As a student at ATTS, Allooloo had used an outdated translation of the Bible made by European missionaries that combined the distinct Eastern Arctic and Nunavik dialects of Inuktitut. Allooloo and a classmate, future bishop Andrew Atagotaaluk, would update the translation while using it for studies or during Morning Prayer liturgies at ATTS. Following Allooloo's graduation, he was invited along with other bilingual clergy to a Bible translation workshop in 1978. The workshop was led by prominent linguist and Bible translator Eugene Nida, and participants used Nida's techniques to translate the book of Ruth into Inuktitut. When the workshop ended, Nida selected Allooloo and Atagotaaluk to join the translation team for the Inuktitut Bible sponsored by the Canadian Bible Society. Fellow Inuk priest Ben Arreak was the project's coordinator, and Arreak's younger brother Joshua joined the team later.

Due to their primary vocations as priests, the translators gathered twice a year for a six-week in-depth session. Each team member would translate one book of the Bible and then receive feedback from others, while Canadian Bible Society Hebrew and Greek scholars would check the translation drafts against the texts' original languages. The team completed the New Testament by 1991 and began work on the Old Testament, which they completed in 2012. Allooloo said that the Old Testament was easier because the oral traditions of the Hebrew scriptures and the nomadic nature of Hebrew life were aligned with Inuit life. The completed Bible was dedicated at the newly rebuilt St. Jude's Cathedral on June 3, 2012. Allooloo later worked on a children's Bible in Inuktitut.

For each translation session, the team met in a different Inuit community to be sensitive to the variety of Inuktitut dialects.
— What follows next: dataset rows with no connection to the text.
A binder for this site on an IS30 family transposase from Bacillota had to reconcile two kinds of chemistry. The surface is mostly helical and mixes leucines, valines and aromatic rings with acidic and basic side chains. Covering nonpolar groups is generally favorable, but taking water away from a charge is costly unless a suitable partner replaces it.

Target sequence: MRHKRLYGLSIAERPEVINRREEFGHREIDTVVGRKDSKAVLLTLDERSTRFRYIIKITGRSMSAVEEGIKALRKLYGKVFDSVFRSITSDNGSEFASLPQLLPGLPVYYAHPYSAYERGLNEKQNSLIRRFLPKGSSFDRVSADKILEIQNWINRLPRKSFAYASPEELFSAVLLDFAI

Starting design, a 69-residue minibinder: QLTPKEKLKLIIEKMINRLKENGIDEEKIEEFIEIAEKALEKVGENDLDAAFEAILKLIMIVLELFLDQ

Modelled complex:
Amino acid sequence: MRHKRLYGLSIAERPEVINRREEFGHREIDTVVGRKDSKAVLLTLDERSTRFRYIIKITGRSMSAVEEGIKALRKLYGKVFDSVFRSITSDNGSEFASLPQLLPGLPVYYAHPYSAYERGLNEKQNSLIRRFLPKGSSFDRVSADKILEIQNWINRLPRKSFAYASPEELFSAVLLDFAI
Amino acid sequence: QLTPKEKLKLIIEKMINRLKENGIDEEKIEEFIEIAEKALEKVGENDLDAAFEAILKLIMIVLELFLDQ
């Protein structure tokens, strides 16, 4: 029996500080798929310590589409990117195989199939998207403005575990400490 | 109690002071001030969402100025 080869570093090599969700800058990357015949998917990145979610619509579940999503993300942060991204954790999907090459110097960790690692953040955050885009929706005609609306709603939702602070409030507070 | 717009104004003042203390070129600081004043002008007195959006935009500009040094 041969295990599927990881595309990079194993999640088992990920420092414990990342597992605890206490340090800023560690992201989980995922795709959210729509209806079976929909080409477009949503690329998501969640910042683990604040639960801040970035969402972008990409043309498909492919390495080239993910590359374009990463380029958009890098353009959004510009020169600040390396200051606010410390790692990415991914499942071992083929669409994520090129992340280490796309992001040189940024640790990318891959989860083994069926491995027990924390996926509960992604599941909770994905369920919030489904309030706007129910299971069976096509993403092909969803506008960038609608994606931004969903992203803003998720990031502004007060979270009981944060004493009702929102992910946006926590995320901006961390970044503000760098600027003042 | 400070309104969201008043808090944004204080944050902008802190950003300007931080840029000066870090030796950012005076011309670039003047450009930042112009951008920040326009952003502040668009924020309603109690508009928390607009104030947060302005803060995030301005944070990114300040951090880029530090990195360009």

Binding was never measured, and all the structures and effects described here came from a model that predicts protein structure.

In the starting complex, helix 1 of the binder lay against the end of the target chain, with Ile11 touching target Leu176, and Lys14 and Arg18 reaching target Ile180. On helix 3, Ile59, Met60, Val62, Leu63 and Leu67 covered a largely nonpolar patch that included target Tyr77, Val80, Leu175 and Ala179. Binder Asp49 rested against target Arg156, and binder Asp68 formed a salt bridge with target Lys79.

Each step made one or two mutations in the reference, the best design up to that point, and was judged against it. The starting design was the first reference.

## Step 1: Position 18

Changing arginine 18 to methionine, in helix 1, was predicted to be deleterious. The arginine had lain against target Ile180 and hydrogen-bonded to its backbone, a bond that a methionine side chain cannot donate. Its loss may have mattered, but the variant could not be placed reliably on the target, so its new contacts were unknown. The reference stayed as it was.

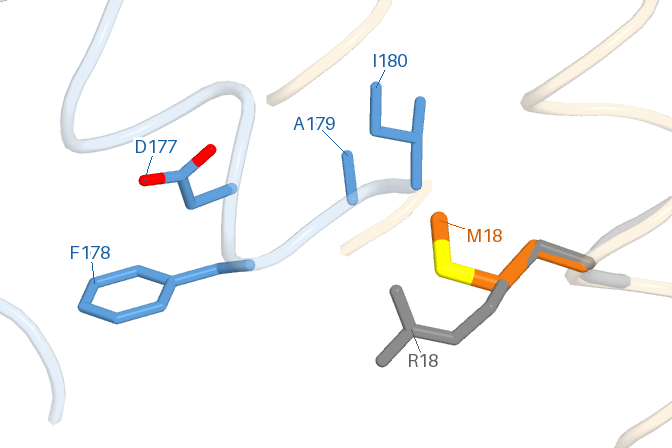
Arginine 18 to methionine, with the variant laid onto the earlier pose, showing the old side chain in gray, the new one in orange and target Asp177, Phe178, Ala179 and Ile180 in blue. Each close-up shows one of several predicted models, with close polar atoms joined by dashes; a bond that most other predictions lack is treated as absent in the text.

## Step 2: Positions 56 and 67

The team started with the Gospels. Each member translated one, and then reviewed the translations made by the other members; each member then took this feedback to refine their translation. The team published the Inuktitut New Testament in 1991, after which they slowed down work substantially, meeting for only six weeks annually (two sessions of three weeks).
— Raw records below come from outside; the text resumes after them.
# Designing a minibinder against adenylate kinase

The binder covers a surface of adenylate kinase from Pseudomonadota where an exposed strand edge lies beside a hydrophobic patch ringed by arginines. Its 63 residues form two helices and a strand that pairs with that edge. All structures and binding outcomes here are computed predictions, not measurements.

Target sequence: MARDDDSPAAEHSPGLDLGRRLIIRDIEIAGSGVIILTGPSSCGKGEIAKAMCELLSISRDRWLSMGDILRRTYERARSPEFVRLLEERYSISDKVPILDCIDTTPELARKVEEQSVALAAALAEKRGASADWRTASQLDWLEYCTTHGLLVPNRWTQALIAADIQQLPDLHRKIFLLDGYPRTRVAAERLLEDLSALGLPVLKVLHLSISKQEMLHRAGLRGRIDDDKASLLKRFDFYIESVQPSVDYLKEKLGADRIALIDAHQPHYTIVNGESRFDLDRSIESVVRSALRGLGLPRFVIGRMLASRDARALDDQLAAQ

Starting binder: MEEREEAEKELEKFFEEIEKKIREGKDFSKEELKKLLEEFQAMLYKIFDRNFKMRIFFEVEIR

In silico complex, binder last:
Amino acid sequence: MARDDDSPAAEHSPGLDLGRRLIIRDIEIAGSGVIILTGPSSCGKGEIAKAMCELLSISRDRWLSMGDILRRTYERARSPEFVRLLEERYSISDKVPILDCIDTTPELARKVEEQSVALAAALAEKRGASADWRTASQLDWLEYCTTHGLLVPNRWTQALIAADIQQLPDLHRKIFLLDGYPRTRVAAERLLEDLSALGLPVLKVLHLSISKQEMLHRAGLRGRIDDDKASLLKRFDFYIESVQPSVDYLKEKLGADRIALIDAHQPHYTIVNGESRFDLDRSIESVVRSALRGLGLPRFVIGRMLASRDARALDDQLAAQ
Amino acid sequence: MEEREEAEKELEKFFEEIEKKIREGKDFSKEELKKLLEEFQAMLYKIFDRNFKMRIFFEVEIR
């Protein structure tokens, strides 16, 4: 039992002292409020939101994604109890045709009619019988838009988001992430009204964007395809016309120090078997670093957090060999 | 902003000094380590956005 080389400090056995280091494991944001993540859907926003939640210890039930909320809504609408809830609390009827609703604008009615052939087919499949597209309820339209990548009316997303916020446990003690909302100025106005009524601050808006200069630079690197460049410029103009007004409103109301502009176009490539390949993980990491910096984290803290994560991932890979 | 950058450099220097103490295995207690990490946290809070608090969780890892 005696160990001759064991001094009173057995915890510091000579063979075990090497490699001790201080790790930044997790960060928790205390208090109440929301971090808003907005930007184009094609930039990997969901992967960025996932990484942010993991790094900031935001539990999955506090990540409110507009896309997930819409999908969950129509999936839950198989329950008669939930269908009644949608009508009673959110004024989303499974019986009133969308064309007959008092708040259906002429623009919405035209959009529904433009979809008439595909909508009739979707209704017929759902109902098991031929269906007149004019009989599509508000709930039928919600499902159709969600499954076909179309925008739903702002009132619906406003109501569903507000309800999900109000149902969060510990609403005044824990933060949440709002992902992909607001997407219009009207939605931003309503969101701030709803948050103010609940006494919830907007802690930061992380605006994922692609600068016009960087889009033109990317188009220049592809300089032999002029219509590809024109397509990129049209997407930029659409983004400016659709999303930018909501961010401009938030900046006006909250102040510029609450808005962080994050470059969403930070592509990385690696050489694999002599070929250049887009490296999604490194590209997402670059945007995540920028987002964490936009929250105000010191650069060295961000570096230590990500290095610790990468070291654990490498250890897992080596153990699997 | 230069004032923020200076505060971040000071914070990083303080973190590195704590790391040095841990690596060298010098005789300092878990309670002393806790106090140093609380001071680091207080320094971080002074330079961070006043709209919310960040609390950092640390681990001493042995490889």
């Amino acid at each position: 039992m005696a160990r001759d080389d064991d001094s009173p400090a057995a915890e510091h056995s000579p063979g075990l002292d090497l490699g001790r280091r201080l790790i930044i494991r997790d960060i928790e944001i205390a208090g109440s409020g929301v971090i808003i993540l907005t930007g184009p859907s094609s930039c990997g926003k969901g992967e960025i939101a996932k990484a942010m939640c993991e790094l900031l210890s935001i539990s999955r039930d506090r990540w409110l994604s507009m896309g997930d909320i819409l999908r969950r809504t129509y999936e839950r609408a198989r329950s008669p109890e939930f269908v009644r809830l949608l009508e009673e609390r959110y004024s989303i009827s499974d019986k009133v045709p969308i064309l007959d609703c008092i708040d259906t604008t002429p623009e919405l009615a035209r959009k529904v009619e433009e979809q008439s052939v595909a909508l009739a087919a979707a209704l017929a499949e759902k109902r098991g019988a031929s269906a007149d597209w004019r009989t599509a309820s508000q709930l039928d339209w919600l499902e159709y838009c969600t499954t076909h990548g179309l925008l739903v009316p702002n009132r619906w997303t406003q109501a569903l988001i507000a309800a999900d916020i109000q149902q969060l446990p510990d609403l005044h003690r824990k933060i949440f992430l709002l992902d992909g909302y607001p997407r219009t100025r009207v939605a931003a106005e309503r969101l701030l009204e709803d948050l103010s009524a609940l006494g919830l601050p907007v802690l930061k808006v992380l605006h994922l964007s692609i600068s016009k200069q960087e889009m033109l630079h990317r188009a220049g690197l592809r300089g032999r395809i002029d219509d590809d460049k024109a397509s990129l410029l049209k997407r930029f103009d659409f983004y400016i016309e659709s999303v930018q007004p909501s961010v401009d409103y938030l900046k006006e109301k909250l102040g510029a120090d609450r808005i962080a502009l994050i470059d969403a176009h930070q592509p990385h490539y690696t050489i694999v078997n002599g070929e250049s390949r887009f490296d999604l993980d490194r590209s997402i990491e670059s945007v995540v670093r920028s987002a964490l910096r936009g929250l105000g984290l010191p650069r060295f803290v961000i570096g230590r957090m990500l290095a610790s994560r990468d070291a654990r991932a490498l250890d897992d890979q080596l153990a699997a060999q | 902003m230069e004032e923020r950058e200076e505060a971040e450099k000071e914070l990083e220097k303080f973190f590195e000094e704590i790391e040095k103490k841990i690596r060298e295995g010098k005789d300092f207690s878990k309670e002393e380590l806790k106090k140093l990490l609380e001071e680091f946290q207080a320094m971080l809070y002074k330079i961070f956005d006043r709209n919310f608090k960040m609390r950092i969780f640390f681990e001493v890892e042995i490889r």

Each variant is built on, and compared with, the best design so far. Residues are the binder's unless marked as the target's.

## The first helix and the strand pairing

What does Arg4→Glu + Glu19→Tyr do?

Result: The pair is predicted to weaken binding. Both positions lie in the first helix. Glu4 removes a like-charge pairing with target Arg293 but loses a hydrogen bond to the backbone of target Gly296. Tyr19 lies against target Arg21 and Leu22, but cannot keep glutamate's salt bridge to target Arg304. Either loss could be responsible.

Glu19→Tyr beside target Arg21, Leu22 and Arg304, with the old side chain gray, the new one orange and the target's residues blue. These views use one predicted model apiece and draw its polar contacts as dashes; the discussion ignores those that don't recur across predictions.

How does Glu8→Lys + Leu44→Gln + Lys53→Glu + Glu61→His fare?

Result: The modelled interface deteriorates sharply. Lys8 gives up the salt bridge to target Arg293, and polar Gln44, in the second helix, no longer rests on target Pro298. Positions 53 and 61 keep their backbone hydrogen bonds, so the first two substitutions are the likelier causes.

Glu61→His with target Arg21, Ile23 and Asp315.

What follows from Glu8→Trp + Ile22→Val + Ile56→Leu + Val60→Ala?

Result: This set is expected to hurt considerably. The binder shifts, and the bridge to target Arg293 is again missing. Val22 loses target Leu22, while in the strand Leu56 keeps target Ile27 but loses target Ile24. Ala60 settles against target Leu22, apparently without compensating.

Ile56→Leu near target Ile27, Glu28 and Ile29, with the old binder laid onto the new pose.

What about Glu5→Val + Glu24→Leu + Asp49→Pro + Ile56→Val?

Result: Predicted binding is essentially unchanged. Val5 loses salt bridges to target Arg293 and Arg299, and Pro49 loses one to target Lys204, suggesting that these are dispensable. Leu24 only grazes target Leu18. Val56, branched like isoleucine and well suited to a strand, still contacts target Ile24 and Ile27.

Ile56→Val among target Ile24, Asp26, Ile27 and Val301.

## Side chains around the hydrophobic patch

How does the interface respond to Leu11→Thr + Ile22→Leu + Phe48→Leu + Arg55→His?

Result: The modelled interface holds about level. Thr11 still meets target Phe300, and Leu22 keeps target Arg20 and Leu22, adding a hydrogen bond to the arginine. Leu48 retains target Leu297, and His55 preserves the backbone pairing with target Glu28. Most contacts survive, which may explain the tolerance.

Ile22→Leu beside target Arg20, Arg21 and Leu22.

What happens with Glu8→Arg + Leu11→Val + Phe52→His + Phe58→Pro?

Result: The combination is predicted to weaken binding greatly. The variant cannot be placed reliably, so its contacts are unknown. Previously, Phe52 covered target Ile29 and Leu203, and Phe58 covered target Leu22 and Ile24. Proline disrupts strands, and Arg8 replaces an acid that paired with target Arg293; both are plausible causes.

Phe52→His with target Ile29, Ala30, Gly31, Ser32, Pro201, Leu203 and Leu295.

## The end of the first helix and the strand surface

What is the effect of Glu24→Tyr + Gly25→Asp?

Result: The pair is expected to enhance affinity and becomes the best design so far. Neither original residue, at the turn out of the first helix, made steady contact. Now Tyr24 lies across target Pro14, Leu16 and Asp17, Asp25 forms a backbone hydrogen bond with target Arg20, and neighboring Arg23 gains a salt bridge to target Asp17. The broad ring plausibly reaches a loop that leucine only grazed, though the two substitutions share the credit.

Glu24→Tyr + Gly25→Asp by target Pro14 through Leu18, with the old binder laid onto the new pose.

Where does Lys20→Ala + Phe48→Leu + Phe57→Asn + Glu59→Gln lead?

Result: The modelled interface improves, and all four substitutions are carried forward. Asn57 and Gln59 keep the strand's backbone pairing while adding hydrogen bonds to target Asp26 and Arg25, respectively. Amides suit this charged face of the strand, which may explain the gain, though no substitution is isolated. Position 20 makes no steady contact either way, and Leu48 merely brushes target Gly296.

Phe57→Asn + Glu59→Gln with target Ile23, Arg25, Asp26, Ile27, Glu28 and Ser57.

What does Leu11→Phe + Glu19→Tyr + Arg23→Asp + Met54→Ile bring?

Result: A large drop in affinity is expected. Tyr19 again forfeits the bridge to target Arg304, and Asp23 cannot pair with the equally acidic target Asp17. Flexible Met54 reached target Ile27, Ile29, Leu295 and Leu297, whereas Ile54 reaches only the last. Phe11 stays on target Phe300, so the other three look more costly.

The team published the complete Inuktitut Bible in 2012. Allooloo remained involved with the project after 2012, working to correct or improve the translation. He continued working on the translation until his death, with differences in Inuk dialect presenting the greatest challenge; one Christian organization reported a ninety percent intelligibility from a first, uninvolved Inuk reader. Allooloo also worked on an Inuktitut children's Bible, and translated internal documents for his church. Jeff Green, a translation official at the Canadian Bible Society, described Allooloo as "a very careful translator . . . skilled at evaluating the different English Bible versions he worked from and was deeply knowledgeable about Inuktitut dialects."

==Ordained ministry==
In addition to his translation work, Allooloo spent most of his ordained life serving in parish ministry. He was dean and rector of St. Jude's Cathedral in Iqaluit from 2012 to 2019, where he preached in both Inuktitut and English, sometimes during the same service. He served on the Primate's Commission on Discovery, Reconciliation, and Justice for the broader Anglican church.

==Later life and death==
Within two years of retiring as dean, Allooloo had become effectively homeless in Iqaluit; he and his wife faced a four-to-five-year wait for housing availability and lived with their daughter in staff housing. Allooloo's plight illuminated a challenge for retired Inuit clergy, who generally had access to a rectory while working but had difficulty in securing costly local housing upon retirement. The Allooloos obtained housing after receiving donations from Canadians who were shocked to learn about their situation, and the Anglican Church Women established a fund for retired clergy in the nine member dioceses of the ACC's Council of the North.

Allooloo died on February 23, 2026, at the age of 79.